Operational Procedures for Business Leaders:

  • Supply-Chain Risk Management: Assess the security posture of third-party security vendors. Utilize supply-chain risk monitoring to track the vulnerability status of critical software assets.
  • Information Leak Detection: Implement brand leak alerting to monitor for unauthorized disclosure of internal documentation or credentials.
  • Ransomware Readiness: Ensure that backups are immutable and stored off-network. Use real-time ransomware intelligence to track the tactics of financially motivated actors.
  • API Security: Organizations using automated defensive tools should secure their live ransomware API integrations to prevent actors from mapping network holes.

PurpleOps Capability Alignment

The shift toward AI-augmented threats necessitates a sophisticated approach to breach detection and threat hunting. PurpleOps provides the technical expertise and platforms required to counter these high-volume, automated campaigns.

  • Red Team Operations: Our teams simulate the tactics of AI-augmented actors to identify weak configurations before they are exploited.
  • Penetration Testing: We conduct deep-dive assessments into application stacks to identify zero-day risks in software like PDF rendering engines.
  • Supply Chain Information Security: We help organizations manage the risks associated with third-party software and security appliances.
  • Dark Web Monitoring: Our services provide early warning of credential theft or C2 activity on underground forums and Telegram.

The Amazon report on Russian-speaking hackers using gen AI tools to compromise 600 firewalls confirms that the technical barrier for large-scale exploitation has been permanently lowered. To explore how PurpleOps can secure your infrastructure, view our full range of services:

Frequently Asked Questions

How did Russian-speaking hackers use GenAI to compromise firewalls?
The actors used commercial AI services to automate the identification of weak configurations, generate attack plans, create operational checklists, and develop custom code for network scanning and post-breach reporting.

Which devices were specifically targeted in this campaign?
The campaign primarily targeted Fortinet FortiGate firewalls, which are widely used for network management and VPN access.

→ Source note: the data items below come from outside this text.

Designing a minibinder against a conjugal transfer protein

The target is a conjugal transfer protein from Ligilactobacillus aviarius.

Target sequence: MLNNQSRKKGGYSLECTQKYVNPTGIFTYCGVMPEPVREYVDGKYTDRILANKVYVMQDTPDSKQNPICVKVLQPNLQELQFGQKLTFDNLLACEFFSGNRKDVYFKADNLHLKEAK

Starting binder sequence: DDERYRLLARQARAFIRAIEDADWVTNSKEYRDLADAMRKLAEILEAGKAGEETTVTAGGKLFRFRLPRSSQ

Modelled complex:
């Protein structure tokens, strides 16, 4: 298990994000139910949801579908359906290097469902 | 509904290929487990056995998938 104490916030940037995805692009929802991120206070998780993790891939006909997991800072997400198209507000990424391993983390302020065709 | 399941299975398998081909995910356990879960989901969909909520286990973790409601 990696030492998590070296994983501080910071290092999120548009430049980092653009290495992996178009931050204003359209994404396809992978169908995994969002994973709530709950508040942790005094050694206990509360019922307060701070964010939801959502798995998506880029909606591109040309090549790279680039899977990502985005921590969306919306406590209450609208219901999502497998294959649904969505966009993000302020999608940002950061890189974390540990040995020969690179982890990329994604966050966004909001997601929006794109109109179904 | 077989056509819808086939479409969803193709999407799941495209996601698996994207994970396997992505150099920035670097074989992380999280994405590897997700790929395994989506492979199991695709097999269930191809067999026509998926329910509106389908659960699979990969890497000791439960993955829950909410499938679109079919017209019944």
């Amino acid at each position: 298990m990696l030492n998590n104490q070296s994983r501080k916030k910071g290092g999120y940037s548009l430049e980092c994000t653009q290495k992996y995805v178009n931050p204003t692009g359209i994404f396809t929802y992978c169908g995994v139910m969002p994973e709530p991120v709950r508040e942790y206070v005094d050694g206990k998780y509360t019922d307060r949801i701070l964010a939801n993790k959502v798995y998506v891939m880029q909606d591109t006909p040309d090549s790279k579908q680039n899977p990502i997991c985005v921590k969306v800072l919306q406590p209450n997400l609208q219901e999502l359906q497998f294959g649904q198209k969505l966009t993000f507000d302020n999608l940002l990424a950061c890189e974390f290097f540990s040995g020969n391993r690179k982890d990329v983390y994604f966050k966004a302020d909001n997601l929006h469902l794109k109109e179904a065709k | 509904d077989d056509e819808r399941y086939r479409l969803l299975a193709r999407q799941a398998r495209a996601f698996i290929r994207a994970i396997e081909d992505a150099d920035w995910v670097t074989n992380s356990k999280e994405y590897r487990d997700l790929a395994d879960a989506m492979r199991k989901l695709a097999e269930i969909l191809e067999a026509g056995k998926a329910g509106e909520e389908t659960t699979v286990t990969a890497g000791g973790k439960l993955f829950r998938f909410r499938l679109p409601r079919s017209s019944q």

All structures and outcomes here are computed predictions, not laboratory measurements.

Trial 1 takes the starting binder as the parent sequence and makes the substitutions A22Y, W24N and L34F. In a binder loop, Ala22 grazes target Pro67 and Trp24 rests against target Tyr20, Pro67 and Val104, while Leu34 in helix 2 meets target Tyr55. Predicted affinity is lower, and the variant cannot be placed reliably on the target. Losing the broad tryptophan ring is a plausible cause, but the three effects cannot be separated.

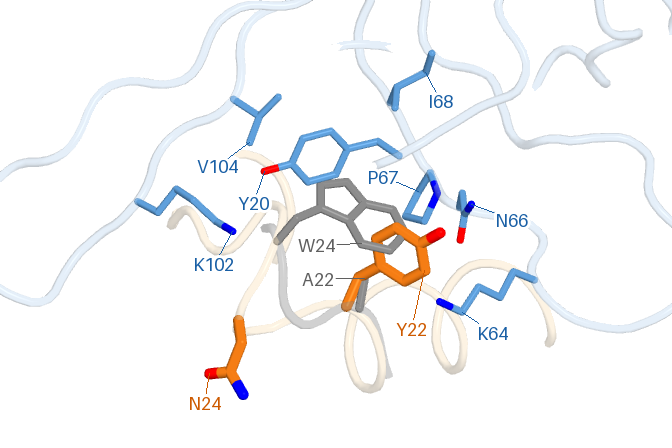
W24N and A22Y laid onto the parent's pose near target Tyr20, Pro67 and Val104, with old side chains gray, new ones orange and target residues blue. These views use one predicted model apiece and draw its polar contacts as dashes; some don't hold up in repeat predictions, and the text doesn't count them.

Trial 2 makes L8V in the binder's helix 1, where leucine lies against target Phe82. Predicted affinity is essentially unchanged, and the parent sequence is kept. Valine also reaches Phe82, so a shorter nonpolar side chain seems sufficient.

What is AI distillation and why is it a security risk?
AI distillation involves siphoning the capabilities of advanced models (like Claude) into smaller models. This often removes safety guardrails, allowing malicious actors to generate exploit code or disinformation without restrictions.

What are the risks associated with Roundcube and PDF tools?
Recent vulnerabilities allow for remote code execution and script injection. AI swarms are now being used by researchers and threat actors alike to find these patterns in complex application stacks.

How can organizations protect themselves from AI-augmented attacks?
Focus on core security hygiene: harden administrative access, enforce hardware-based MFA, rotate credentials after any suspected breach, and utilize high-fidelity threat intelligence for dark web and Telegram monitoring.